There was a flicker in her eyes that made me think she didn’t appreciate it but her poker face didn’t break.

“No, she is the lead on such and such show.”

As soon as he said it I smiled and said I was familiar with it but I had never seen it.

“You ought to watch, you’ll like it.”

“I’ll check it out.”

I meant it, but I never did watch more than a moment here and there. It wasn’t personal, I just wasn’t interested.

*****

I know some people who spend most of their time online tweeting or Facebooking about the cool people they met or interviewed.

I know others who spend their time trying to engage with celebrities on various social media platforms.

Sometimes I read their stuff and wonder if they know how silly they sound. Don’t they do anything that isn’t raw self promotion?

As a man who is sometimes guilty of spending too much time inside his own head it is fair to say I wonder if that is fair.
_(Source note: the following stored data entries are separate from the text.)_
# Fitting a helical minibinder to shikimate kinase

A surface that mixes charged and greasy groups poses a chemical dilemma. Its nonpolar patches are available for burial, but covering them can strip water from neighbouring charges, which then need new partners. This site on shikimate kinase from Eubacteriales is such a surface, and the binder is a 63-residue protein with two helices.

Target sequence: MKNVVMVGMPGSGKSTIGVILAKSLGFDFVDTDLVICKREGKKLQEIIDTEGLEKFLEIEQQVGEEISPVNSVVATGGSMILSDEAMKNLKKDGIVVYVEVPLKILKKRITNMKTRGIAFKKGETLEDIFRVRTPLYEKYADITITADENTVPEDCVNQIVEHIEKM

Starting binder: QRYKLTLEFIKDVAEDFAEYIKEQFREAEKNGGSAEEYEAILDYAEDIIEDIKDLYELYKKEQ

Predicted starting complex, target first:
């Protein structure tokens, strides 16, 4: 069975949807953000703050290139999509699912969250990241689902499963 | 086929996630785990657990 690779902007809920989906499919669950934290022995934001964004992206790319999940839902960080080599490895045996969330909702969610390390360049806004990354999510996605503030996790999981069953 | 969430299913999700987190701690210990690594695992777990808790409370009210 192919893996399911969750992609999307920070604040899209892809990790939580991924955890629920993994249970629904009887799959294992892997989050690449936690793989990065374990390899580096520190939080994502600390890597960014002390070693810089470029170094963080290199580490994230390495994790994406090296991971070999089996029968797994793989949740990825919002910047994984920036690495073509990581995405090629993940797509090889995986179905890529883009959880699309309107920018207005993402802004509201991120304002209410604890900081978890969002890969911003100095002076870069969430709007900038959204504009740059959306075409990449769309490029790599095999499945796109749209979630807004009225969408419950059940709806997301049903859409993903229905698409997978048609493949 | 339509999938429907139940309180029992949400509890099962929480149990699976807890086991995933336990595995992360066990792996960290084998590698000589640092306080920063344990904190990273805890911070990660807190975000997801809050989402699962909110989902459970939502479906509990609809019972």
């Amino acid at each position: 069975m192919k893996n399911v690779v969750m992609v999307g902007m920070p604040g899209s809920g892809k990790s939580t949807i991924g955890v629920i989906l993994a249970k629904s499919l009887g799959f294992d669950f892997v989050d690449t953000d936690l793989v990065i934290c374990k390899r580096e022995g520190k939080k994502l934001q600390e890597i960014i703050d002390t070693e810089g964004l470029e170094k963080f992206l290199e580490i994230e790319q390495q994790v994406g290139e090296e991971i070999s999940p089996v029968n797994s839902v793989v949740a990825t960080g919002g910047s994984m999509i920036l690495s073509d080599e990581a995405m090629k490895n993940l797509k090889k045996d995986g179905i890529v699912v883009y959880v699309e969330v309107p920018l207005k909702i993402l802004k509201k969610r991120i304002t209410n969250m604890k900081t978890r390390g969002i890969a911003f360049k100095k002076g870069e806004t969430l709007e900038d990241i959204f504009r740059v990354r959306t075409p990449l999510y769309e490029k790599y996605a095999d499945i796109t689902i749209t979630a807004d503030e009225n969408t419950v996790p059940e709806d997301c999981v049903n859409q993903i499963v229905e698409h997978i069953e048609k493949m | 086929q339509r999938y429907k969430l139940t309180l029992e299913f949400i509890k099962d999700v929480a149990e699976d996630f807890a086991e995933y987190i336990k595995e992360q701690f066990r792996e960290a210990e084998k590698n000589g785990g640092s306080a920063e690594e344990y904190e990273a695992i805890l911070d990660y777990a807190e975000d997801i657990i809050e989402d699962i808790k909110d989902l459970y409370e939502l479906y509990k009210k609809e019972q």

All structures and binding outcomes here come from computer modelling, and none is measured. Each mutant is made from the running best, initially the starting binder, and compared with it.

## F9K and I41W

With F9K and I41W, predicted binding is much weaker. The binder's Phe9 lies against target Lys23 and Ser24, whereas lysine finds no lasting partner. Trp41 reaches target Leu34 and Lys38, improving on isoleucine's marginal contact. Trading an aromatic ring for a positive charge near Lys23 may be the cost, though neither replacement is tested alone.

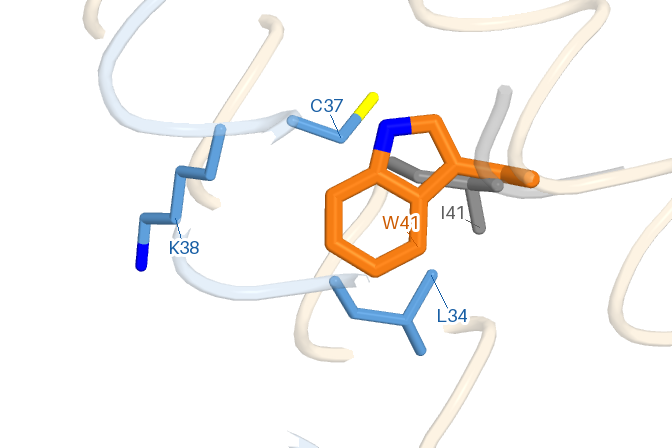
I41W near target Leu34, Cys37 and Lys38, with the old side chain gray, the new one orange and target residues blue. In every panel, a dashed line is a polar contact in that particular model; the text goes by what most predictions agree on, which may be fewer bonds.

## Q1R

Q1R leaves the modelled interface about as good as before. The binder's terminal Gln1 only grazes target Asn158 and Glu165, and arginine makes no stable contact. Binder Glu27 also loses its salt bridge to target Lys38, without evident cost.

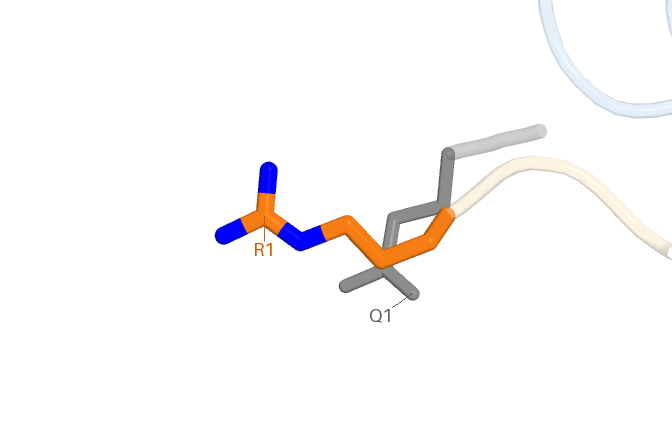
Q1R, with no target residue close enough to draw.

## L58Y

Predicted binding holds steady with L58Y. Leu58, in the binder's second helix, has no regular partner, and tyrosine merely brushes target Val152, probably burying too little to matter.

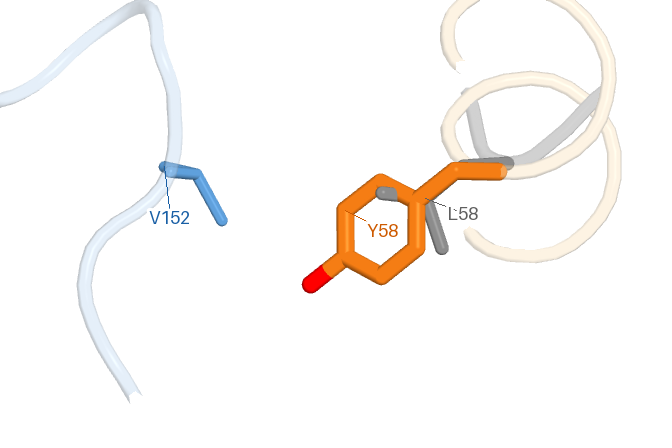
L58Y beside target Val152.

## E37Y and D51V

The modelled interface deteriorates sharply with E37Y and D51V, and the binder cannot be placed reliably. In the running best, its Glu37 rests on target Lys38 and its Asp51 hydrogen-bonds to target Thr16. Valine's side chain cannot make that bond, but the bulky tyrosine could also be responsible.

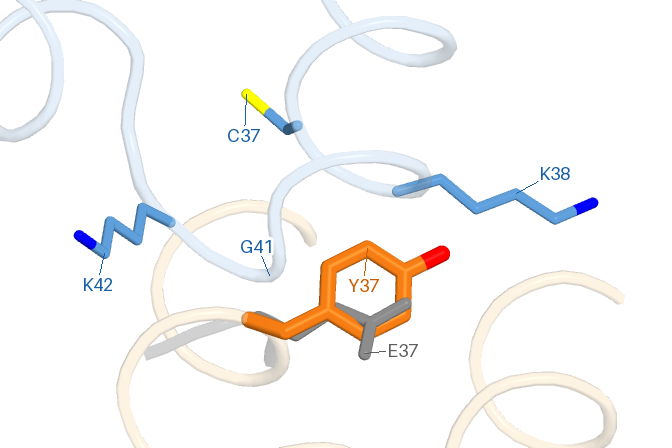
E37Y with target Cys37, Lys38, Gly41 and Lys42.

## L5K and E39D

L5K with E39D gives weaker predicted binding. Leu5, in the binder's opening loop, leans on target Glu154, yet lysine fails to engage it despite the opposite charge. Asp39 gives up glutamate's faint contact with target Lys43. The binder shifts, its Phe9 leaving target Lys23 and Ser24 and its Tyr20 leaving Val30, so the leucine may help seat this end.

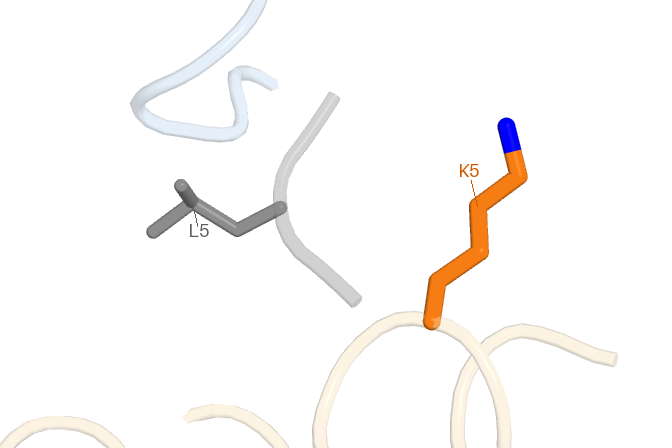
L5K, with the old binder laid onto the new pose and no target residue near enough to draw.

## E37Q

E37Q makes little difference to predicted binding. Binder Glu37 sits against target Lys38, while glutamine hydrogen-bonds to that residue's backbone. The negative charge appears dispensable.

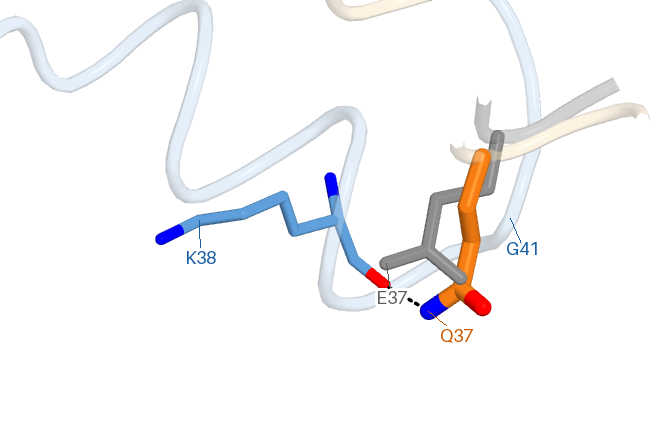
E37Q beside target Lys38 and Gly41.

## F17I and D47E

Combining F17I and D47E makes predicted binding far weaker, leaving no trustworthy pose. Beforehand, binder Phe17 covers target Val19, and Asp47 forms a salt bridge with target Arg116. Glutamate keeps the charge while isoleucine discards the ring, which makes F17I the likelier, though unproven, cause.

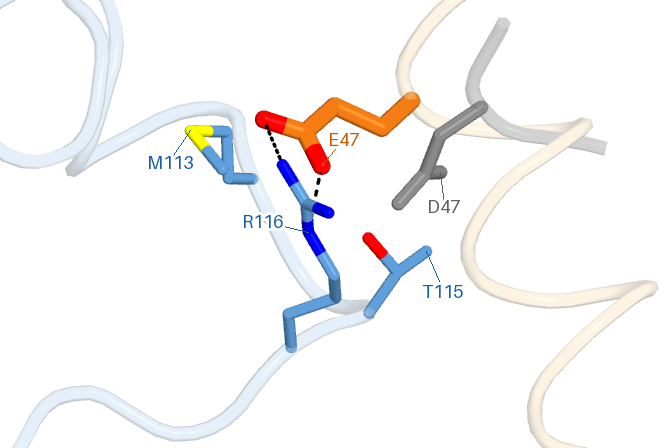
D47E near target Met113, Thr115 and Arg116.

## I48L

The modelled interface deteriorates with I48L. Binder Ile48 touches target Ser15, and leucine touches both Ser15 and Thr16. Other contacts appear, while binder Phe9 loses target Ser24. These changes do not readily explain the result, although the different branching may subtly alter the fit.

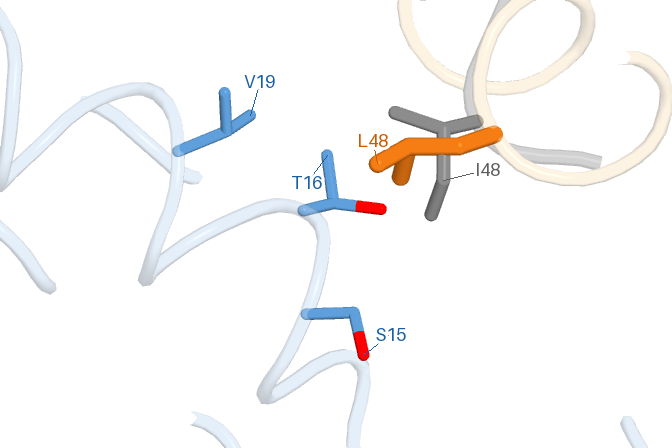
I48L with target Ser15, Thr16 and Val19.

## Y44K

I have shared tweets where Ralph Macchio and Mark Hamil responded to me and or told stories about singing with people like Bob Dylan.

Maybe it is hypocritical.

Maybe I ought to do more to toot my own horn and bang my own drum. I made the front page of Medium, or at least I think I did.

So did a couple of friends.

They emailed me and said look, this is you.

Hell, it looks to me like some of the self promotion is working for them so maybe I ought to do more than share posts on Facebook once or twice.

Or maybe not.

The funny thing about this business is that the posts I think are great examples of my writing are often those that receive minimal traffic and th0se that are fair go gangbusters.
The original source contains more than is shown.